Today I want to talk to you about how DDT data drives testing in python interface automation , so I won’t talk nonsense and go directly to the topic.

 

1. Brief introduction

DDT (Date Driver Test), the so-called data-driven test, simply means that the execution of the automated test is driven by the change of the data, and finally causes the change of the test result. By using the data-driven test method, in the test scenario where multiple sets of data need to be verified, external data sources can be used to parameterize the input, output and expected values, avoiding the use of hard-coded data in the test, that is, test data and use case scripts Code separation.

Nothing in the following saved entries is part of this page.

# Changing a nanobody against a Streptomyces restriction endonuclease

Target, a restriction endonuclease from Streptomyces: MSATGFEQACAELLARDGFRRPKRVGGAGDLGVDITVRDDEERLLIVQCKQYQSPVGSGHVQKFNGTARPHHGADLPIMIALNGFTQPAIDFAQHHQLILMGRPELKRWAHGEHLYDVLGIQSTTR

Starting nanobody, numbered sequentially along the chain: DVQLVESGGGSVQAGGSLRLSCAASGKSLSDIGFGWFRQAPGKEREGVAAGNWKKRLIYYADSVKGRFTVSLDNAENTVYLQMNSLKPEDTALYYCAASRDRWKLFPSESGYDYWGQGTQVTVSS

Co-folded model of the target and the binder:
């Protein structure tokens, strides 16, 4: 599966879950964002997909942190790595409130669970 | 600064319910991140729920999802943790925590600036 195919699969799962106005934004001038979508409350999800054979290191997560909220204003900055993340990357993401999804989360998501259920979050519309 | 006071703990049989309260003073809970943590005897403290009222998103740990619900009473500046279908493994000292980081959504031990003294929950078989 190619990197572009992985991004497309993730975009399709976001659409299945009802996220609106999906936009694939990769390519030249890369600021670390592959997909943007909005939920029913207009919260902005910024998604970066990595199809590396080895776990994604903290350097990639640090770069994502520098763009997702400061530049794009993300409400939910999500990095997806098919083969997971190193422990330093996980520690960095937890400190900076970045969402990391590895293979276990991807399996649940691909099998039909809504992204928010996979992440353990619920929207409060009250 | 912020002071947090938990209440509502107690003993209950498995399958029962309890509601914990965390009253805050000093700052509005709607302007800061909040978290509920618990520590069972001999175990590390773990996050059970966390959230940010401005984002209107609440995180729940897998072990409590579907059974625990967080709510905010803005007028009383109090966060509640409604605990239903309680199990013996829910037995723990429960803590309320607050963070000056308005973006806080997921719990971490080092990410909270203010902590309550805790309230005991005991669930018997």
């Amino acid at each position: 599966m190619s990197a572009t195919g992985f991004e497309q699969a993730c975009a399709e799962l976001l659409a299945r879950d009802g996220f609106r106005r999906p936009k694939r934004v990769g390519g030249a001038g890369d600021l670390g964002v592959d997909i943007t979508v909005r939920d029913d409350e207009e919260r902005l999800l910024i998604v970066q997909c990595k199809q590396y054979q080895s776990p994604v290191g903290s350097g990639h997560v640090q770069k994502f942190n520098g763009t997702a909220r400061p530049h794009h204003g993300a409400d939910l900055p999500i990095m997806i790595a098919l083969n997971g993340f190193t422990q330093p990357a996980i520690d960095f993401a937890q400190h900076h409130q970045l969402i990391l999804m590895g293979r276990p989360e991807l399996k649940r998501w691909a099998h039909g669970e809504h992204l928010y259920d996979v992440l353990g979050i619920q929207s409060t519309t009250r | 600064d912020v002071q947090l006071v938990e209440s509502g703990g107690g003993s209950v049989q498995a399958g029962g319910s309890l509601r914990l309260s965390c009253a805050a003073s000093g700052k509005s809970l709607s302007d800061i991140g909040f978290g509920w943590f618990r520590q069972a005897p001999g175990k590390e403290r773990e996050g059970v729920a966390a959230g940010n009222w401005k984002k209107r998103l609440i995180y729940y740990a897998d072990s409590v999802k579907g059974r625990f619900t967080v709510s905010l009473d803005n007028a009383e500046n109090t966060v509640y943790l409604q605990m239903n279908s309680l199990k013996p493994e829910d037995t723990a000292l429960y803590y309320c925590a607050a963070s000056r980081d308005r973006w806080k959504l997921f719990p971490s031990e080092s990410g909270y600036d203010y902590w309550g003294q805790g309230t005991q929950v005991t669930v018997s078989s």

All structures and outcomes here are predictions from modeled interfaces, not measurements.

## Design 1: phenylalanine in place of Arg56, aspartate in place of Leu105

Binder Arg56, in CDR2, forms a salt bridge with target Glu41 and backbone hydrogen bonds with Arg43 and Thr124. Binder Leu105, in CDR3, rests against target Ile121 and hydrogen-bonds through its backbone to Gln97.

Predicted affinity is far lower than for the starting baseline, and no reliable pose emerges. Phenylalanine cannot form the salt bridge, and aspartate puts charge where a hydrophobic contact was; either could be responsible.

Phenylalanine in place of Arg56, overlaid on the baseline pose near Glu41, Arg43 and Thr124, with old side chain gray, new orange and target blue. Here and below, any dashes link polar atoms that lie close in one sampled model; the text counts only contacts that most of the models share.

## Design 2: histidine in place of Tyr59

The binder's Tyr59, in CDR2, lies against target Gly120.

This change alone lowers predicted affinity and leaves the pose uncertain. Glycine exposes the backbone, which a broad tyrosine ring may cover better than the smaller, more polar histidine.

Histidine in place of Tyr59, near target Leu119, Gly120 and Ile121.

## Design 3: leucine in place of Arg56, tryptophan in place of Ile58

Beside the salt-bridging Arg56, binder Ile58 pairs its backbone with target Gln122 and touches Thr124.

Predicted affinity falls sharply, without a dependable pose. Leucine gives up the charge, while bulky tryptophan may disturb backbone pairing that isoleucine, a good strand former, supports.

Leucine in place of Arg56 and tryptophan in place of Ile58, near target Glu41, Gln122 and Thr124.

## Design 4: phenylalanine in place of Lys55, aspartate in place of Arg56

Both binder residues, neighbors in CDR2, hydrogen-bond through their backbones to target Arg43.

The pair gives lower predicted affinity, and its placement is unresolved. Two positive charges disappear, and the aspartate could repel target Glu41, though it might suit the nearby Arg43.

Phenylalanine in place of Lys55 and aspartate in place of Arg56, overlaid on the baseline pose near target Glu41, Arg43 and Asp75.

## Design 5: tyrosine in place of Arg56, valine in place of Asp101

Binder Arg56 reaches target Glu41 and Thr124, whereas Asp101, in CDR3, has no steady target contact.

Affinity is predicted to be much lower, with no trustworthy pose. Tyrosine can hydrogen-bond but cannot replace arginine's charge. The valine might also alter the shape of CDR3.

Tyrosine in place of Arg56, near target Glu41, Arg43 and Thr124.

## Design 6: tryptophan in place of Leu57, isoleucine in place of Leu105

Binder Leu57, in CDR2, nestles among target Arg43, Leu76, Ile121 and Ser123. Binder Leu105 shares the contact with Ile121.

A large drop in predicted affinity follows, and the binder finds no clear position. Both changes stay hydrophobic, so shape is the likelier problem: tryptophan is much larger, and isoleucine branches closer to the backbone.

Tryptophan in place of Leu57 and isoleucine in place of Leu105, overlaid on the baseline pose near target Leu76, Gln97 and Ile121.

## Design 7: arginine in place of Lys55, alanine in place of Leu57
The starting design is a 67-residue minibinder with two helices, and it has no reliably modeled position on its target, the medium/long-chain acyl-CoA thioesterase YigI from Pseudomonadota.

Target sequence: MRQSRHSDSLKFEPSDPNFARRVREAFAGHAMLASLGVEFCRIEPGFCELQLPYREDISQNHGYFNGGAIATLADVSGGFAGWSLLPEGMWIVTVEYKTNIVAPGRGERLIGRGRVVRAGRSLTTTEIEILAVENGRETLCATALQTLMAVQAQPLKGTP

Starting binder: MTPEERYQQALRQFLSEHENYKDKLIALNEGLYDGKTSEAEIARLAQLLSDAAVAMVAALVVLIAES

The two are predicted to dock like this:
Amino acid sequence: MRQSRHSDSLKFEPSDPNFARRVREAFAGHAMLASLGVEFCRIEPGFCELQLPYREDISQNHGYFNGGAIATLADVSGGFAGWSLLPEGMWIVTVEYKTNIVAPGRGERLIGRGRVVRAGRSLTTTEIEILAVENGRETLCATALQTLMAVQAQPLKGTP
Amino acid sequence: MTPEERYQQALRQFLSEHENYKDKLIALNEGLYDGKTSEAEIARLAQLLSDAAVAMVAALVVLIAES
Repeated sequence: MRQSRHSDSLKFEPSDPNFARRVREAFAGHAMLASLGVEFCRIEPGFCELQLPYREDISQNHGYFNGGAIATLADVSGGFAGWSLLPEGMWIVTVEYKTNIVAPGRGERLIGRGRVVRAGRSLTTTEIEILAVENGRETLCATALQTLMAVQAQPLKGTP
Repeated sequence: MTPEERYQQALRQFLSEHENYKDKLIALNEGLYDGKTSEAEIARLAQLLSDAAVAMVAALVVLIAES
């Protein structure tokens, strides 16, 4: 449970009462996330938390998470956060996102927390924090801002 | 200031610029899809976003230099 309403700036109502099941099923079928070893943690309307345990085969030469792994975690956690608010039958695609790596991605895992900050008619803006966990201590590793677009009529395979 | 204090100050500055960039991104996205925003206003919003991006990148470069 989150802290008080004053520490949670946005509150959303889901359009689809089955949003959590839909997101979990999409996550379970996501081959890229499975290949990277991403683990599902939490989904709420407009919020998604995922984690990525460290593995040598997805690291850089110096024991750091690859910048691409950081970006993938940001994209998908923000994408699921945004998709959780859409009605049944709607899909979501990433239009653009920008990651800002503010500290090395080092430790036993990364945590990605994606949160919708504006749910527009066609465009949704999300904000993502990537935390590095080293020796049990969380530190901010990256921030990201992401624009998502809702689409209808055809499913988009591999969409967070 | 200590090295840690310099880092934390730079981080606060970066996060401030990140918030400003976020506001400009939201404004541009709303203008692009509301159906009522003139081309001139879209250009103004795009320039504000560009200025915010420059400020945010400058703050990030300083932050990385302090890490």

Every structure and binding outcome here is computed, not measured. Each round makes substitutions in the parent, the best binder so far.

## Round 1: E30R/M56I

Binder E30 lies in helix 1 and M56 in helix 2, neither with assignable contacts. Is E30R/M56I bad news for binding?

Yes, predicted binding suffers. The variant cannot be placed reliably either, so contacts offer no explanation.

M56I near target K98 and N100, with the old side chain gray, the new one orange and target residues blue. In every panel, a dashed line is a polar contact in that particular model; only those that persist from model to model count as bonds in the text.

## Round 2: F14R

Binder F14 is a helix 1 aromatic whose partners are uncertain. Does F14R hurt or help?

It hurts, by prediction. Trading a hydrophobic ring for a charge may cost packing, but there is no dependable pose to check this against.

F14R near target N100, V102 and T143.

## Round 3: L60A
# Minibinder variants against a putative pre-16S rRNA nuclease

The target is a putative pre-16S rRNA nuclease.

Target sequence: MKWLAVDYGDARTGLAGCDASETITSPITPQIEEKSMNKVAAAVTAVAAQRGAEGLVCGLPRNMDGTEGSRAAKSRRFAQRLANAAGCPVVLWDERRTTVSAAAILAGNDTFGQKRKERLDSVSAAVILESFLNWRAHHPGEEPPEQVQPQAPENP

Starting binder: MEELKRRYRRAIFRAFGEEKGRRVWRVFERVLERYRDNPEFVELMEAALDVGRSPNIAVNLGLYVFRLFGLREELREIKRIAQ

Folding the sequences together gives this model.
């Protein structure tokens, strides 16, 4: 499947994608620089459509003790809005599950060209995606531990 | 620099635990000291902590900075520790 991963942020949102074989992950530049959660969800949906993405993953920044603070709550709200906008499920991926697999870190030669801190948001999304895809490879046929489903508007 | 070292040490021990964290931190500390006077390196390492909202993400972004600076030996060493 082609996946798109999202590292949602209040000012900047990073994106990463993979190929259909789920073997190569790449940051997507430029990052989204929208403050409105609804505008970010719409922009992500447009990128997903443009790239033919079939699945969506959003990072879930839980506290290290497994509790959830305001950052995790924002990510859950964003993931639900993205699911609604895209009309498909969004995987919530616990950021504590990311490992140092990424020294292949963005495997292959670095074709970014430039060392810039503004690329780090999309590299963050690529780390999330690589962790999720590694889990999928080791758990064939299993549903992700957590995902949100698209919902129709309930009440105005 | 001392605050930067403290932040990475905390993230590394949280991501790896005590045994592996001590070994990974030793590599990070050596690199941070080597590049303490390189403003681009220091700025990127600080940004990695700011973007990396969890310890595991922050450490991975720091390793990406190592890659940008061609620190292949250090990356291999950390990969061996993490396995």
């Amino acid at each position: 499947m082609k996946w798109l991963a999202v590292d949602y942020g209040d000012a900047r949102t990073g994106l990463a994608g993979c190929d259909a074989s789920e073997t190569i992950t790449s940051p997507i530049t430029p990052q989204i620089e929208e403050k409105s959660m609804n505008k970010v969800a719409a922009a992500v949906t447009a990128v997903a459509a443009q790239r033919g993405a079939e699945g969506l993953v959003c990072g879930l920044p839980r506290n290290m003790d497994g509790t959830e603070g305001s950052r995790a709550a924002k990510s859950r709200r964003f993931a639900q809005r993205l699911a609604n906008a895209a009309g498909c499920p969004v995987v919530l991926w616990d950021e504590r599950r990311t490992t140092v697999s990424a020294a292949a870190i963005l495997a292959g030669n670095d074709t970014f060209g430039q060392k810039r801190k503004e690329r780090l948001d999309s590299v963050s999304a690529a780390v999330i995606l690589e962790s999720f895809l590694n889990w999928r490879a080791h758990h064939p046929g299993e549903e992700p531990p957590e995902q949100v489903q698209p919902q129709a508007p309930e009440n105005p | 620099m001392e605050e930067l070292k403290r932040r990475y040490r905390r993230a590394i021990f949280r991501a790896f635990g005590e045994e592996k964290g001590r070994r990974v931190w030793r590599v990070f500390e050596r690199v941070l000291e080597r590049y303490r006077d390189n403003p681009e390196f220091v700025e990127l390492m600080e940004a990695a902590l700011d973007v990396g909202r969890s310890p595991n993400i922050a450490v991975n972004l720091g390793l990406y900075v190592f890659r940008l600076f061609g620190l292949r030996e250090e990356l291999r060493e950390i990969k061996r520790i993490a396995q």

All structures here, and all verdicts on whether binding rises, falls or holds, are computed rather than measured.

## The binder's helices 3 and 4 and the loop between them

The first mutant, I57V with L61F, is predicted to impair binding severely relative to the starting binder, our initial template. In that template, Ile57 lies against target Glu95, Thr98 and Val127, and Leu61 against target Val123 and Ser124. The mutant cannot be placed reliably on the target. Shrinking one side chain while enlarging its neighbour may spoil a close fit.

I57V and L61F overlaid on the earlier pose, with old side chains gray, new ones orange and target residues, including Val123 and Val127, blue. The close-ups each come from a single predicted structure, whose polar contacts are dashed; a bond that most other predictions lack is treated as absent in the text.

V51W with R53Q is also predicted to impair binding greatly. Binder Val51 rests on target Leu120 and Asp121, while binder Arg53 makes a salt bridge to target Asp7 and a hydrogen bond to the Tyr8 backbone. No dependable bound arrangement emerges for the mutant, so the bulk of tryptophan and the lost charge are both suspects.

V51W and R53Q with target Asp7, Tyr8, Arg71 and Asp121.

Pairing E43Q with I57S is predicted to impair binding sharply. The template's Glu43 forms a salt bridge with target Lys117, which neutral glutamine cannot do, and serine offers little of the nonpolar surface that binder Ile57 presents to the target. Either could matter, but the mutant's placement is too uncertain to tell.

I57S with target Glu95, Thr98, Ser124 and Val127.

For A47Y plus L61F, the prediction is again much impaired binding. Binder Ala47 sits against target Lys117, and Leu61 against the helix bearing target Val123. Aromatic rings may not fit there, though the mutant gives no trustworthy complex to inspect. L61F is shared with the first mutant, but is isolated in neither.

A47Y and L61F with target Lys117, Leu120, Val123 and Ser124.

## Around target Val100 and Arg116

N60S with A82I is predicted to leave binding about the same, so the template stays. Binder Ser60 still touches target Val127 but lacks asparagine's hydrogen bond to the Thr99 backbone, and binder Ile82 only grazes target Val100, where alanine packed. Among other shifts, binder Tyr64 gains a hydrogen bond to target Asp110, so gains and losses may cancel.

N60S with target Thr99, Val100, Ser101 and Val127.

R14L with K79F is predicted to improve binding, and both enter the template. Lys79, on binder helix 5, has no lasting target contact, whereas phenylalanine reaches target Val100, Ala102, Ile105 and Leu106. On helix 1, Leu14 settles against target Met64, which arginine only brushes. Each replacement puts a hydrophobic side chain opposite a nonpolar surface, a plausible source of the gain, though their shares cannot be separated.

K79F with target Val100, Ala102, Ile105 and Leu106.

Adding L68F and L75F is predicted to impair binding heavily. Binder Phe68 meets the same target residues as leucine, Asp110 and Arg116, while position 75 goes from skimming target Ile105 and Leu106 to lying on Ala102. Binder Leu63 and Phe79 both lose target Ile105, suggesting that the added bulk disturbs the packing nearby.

​ DDT is actually a decorator, it will determine how many test cases to generate based on the data you pass in.
 

Second, the meaning of use

1. High code reuse rate: a test logic only needs to be written once, multiple test data can be reused, and the efficiency of writing test scripts can be improved at the same time.

2. High efficiency in abnormal troubleshooting: According to the test data, each piece of data generates a test case, and the test cases are separated from each other. If one fails, it will not affect other test cases.

3. High maintainability of the code: The concise and clear test framework is conducive to other colleagues to read and improve the maintainability of the code.
 

3. Installation and import

​ cmd command line to execute the installation: pip install ddt

Import directly into the module: import ddt, or import specific decorators: from ddt import ddt, data, unpack

4. Detailed explanation of the use of ddt

Three main points:

  • @ddt: decorate the test class
  • @data: decorate the test case
  • @unpack: decorate test cases

The prerequisite for using ddt is to have a test case class, then use @ddt to decorate the test case class, and use @data (test data) to decorate the test case, as shown in the following login interface example:

from ddt import ddt, data
from common.read_excel import ReadExcel
from common.my_logger import log
 
 
@ddt  # 装饰登录测试用例类,声明使用ddt
class LoginTestCase(unittest.TestCase):
    
    excel = ReadExcel("cases.xlsx", "login")
    cases = excel.read_data()
    
    @data(*cases)	# 装饰测试用例
    def test_login(self, case):
        case_data = eval(case["data"])
        expected = eval(case["expected"])
        case_id = case["case_id"]
        result = login_check(*case_data)
        response = self.http.send(url=url, method=method, json=data, headers=headers)
        result = response.json()
        try:
            self.assertEqual(expected["code"], result["code"])
            self.assertEqual((expected["msg"]), result["msg"])
        except AssertionError as e:
            log.info("用例:{}--->执行未通过".format(case["title"]))
            print("预期结果:{}".format(expected))
            print("实际结果:{}".format(result))
            raise e
        else:
            log.info("用例:{}--->执行通过".format(case["title"]))
 
 
if __name__ == '__main__':
    unittest.main()

@ddt What it does is actually equivalent to this code: LoginTestCase = ddt(LoginTestCase), pass the specific class name to ddt, and tell ddt that this test case class should be driven by data.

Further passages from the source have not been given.